What needs to be done :: Below are records; copy every line among them that contains the word "MDVSQVFDLNGKGAVEALALVEAALQEQRRDEEVKLWFKFDPPQPGGGETLFQPVGRRLRDAIKHGHAVRAMPAQGGGWIVRLAAKVR".

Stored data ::
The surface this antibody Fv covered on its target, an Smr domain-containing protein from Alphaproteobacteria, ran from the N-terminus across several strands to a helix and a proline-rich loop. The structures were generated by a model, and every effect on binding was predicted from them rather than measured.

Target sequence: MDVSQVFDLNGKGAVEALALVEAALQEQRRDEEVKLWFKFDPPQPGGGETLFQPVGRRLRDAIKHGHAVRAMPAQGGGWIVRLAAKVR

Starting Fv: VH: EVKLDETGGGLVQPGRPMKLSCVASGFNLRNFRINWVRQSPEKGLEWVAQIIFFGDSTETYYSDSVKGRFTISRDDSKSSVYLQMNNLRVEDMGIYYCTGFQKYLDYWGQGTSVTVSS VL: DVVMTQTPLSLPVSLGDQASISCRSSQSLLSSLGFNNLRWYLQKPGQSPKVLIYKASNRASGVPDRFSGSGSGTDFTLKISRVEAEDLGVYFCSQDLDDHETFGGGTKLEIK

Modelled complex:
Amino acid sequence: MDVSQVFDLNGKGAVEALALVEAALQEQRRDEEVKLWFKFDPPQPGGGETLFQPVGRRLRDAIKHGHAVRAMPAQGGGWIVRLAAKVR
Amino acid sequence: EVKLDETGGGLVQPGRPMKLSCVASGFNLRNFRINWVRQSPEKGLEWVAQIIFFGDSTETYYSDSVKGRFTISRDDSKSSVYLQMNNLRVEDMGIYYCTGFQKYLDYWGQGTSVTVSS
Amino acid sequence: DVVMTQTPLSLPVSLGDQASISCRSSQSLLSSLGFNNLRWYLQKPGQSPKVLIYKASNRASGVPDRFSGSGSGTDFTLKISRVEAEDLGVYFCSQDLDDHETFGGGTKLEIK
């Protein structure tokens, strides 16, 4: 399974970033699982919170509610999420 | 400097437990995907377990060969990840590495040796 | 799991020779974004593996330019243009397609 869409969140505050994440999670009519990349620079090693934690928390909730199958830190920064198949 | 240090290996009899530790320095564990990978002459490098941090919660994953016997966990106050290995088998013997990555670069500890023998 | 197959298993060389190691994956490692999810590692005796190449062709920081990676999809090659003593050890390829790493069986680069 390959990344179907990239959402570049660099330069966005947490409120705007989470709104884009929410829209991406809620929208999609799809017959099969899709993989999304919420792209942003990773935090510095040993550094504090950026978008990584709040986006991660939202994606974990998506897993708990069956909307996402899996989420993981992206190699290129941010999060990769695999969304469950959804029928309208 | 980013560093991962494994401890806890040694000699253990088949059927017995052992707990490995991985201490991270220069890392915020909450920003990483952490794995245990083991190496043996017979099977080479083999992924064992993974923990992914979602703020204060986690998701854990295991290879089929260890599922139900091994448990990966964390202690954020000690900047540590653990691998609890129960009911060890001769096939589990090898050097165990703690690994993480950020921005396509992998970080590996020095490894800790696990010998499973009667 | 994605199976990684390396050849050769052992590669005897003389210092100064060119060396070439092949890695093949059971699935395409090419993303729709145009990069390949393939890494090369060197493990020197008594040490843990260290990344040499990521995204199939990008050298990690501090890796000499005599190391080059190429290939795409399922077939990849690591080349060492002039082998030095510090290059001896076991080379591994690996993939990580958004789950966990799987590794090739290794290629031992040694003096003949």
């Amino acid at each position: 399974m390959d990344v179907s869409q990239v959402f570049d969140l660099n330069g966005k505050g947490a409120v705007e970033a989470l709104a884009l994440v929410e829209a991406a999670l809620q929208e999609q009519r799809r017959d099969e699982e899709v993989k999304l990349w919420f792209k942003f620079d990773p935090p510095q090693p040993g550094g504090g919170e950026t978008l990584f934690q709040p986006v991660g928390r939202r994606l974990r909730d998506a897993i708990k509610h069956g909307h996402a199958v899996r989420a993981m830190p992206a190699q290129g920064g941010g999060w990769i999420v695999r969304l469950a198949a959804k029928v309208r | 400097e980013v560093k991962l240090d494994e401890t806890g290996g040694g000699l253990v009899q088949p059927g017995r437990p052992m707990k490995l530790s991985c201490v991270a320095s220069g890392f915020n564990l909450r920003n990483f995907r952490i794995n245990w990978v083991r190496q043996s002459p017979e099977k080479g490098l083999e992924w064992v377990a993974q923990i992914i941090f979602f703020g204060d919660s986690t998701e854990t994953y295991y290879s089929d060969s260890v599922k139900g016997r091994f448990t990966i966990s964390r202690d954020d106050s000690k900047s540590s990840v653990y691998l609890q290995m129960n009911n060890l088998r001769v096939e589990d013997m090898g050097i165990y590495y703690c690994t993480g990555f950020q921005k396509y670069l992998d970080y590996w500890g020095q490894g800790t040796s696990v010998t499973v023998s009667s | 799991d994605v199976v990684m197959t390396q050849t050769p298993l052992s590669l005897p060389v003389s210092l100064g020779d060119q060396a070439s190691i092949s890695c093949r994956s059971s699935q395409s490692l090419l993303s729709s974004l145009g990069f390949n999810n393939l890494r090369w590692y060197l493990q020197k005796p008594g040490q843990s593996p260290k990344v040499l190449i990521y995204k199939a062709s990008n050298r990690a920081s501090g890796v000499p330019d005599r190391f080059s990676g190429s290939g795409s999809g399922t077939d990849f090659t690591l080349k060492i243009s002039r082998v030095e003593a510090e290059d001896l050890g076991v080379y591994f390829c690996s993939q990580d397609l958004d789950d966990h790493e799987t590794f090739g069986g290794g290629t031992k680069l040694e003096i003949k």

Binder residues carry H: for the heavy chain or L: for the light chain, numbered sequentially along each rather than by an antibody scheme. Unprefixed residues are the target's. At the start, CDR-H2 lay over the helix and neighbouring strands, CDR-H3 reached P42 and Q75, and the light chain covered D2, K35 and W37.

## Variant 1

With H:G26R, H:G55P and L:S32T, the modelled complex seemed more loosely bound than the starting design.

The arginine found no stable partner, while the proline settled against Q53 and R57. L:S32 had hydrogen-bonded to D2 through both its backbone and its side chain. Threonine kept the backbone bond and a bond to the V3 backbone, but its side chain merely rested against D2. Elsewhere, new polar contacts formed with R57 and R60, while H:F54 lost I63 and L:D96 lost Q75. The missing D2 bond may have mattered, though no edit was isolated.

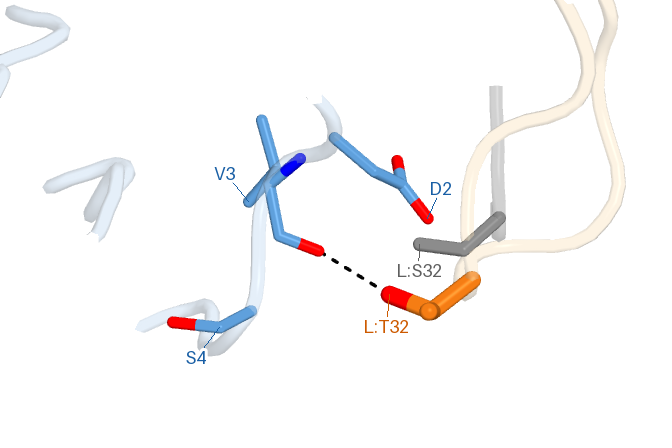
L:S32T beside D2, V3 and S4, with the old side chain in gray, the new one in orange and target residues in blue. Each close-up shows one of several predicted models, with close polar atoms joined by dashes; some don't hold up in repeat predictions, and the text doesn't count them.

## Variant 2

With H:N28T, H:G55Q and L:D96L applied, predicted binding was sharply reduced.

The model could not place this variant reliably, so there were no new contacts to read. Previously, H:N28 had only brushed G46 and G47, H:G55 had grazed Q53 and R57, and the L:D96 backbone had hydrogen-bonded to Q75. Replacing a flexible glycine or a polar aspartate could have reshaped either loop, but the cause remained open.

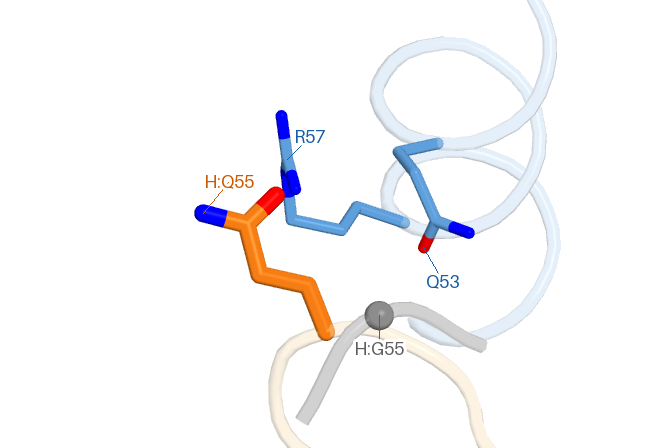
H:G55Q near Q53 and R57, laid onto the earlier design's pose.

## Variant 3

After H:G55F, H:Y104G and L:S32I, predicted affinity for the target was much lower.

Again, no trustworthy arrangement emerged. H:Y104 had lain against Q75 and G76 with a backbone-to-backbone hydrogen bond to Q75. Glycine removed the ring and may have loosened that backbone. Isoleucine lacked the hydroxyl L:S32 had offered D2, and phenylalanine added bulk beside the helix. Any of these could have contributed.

---

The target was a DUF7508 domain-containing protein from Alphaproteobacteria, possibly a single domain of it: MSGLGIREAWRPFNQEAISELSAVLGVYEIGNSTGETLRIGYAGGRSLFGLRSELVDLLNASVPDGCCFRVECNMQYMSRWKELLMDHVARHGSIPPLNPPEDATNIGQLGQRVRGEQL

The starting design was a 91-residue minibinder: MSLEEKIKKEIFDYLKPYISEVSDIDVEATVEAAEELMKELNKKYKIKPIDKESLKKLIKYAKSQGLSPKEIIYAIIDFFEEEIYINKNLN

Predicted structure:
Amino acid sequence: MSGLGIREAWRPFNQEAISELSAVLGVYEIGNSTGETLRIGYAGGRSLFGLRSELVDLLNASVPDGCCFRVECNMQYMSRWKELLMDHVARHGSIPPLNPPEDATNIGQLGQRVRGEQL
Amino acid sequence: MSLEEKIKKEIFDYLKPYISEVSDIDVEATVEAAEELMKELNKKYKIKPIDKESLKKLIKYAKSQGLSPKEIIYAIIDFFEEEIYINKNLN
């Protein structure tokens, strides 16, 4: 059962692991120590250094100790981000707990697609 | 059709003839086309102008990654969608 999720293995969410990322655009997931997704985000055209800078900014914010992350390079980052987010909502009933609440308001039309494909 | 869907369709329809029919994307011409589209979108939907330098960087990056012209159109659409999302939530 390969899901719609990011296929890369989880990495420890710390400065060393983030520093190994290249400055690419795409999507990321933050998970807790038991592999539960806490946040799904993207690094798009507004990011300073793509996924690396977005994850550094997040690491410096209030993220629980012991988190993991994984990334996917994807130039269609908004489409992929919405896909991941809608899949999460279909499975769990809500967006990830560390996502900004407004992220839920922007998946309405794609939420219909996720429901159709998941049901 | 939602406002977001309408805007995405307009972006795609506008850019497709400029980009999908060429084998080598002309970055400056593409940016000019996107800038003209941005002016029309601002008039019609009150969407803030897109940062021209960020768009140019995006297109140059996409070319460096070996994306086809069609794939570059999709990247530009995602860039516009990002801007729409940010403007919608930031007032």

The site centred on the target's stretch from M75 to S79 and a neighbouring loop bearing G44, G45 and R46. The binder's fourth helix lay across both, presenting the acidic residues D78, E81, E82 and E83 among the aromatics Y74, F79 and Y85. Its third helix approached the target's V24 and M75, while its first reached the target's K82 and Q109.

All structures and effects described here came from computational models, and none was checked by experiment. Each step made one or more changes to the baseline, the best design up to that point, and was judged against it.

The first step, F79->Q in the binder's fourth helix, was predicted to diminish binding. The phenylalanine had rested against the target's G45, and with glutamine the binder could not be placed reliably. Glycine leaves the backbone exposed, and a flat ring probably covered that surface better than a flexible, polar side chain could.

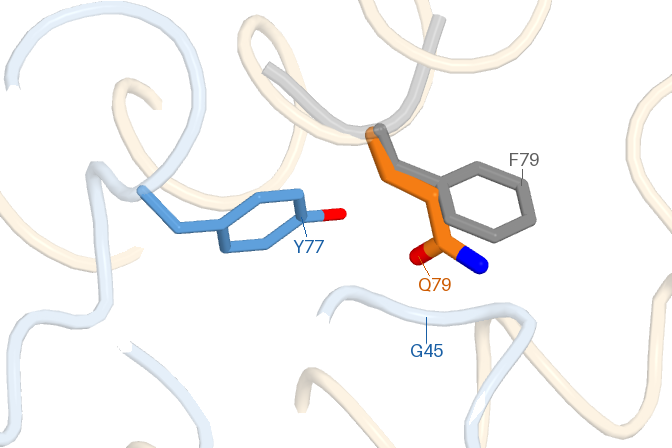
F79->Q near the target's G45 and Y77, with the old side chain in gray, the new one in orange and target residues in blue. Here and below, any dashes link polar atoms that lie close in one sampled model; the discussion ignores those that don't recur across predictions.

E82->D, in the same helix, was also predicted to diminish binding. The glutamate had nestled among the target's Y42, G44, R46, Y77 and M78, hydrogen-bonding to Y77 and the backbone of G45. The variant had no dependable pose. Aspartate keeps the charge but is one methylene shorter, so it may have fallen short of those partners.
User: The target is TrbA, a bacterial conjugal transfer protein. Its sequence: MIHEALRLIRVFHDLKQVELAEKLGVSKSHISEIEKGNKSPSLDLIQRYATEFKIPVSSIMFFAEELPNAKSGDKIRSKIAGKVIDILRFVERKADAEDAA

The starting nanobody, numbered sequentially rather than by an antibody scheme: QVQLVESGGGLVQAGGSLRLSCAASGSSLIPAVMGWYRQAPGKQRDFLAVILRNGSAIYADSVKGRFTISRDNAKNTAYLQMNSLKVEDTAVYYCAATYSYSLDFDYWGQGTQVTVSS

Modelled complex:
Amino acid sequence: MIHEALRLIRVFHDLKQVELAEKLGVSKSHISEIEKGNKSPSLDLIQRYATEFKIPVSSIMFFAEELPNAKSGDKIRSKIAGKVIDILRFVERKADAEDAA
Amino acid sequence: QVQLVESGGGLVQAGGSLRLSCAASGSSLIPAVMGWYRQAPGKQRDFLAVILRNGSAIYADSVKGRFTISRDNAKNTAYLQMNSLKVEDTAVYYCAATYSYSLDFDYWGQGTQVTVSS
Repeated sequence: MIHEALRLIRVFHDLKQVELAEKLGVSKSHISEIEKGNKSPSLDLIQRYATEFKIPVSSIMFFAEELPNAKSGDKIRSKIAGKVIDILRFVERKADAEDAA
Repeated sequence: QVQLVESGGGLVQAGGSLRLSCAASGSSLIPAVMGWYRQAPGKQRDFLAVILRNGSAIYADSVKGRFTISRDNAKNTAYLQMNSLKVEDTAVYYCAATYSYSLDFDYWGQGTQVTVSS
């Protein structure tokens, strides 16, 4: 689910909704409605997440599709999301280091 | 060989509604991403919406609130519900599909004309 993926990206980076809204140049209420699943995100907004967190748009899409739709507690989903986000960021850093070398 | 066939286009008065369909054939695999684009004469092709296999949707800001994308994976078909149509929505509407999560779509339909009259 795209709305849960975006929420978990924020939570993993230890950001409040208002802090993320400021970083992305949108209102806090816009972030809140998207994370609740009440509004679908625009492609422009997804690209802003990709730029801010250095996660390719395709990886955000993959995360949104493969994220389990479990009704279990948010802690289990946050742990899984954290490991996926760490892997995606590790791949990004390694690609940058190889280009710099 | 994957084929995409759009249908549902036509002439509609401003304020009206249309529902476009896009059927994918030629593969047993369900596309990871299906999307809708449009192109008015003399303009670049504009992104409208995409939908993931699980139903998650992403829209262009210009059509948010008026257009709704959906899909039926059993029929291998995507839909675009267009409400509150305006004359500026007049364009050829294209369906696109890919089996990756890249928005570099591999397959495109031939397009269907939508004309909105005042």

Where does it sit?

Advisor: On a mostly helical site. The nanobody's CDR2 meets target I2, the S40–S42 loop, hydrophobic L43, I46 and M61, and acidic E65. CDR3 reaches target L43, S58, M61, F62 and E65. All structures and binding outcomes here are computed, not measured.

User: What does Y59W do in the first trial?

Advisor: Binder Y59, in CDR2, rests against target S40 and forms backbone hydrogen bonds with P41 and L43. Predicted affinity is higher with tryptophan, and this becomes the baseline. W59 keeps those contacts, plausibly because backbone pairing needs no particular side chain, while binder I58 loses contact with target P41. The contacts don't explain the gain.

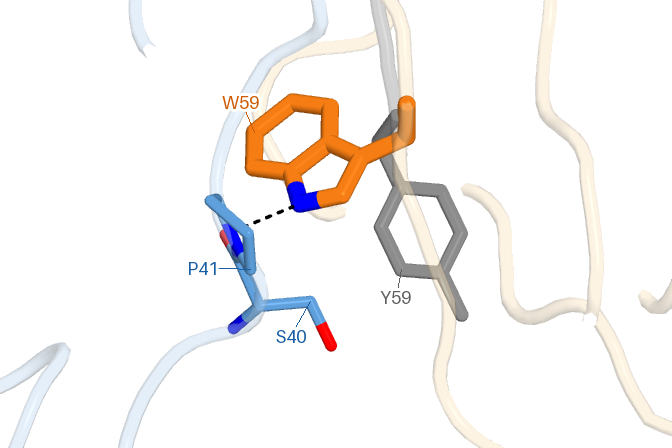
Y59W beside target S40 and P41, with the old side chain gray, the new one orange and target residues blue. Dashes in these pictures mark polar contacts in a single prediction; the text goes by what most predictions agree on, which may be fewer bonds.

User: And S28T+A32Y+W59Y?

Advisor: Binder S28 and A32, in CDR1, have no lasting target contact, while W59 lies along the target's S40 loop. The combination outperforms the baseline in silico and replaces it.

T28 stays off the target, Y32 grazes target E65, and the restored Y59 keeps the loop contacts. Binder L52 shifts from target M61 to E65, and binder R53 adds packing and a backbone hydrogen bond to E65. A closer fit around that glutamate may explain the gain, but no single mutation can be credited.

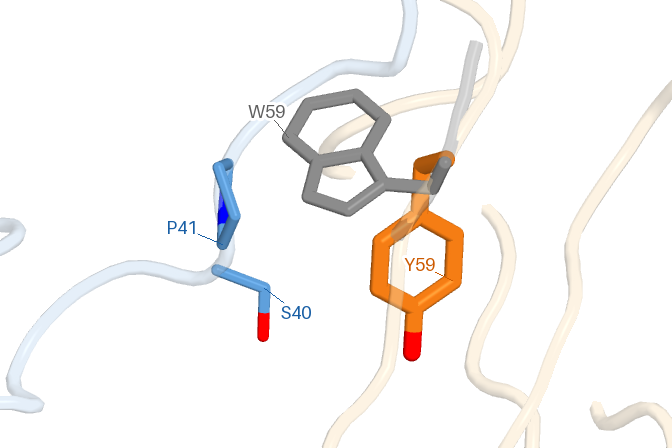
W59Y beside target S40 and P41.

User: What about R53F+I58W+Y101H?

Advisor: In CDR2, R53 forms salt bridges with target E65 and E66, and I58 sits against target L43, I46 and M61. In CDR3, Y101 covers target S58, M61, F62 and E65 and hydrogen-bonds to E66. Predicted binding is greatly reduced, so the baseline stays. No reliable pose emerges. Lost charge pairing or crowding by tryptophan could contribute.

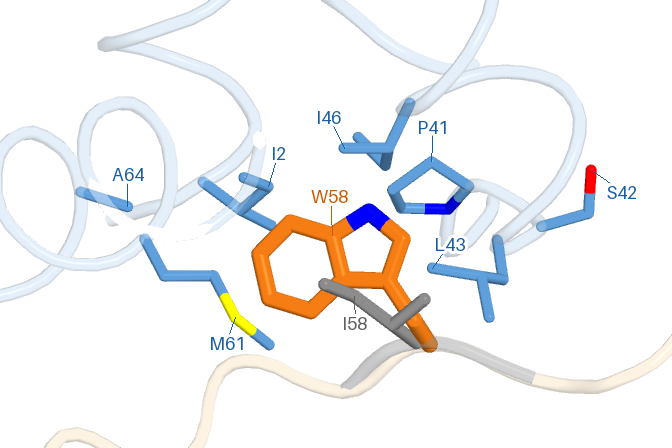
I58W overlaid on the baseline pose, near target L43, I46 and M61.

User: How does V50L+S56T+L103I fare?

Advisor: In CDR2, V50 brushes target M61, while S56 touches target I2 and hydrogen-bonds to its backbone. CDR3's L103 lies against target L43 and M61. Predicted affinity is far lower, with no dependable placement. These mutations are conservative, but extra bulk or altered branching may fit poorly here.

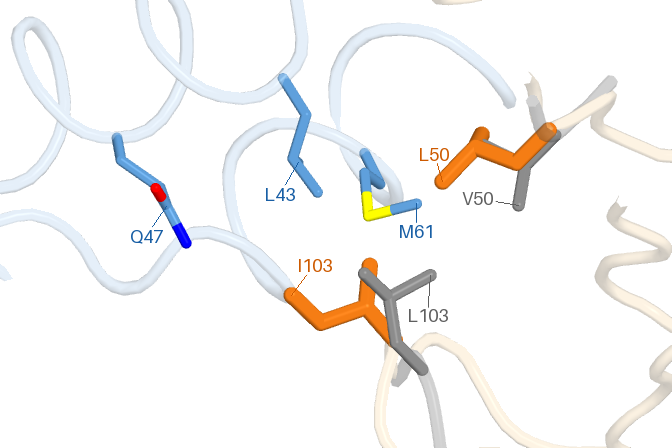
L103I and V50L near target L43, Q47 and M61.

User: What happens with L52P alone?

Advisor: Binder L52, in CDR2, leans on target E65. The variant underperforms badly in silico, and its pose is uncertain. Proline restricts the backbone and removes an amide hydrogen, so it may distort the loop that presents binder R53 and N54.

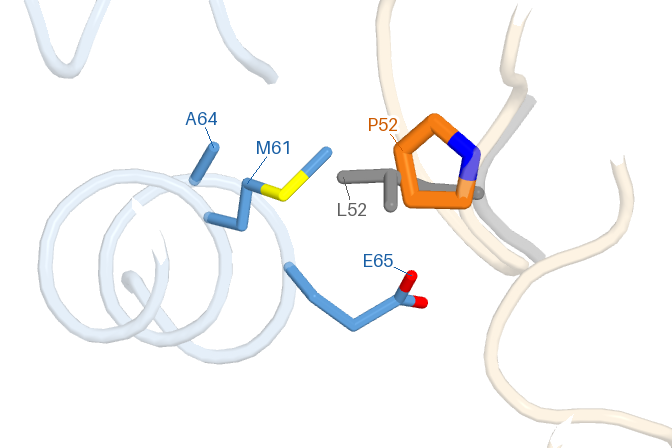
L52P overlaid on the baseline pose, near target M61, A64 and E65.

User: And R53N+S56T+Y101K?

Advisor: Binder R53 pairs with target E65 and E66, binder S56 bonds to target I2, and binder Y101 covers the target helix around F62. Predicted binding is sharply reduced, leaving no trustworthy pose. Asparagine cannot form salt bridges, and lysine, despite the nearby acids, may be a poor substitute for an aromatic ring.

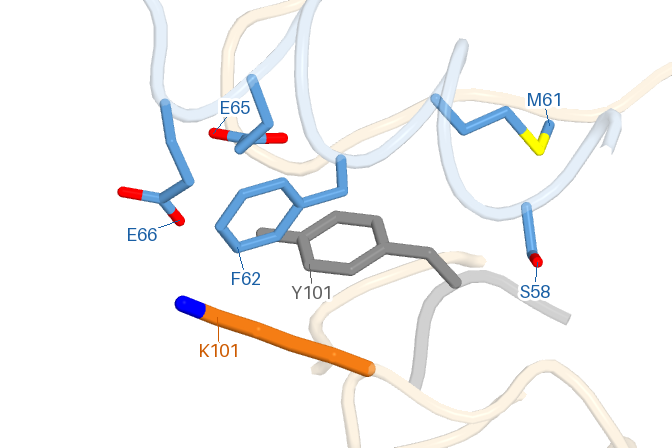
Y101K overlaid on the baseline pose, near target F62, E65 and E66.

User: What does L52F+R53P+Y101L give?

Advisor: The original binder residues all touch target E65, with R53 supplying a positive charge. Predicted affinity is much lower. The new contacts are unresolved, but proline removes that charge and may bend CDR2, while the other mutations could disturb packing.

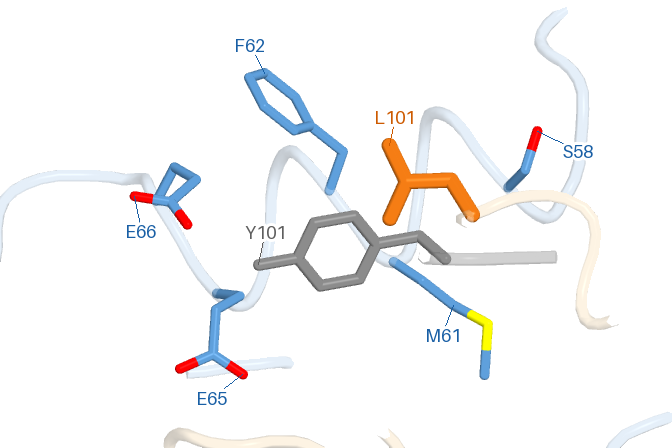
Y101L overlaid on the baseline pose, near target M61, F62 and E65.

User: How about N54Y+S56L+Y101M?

Solution to this exercise ::
Target sequence: MDVSQVFDLNGKGAVEALALVEAALQEQRRDEEVKLWFKFDPPQPGGGETLFQPVGRRLRDAIKHGHAVRAMPAQGGGWIVRLAAKVR
Amino acid sequence: MDVSQVFDLNGKGAVEALALVEAALQEQRRDEEVKLWFKFDPPQPGGGETLFQPVGRRLRDAIKHGHAVRAMPAQGGGWIVRLAAKVR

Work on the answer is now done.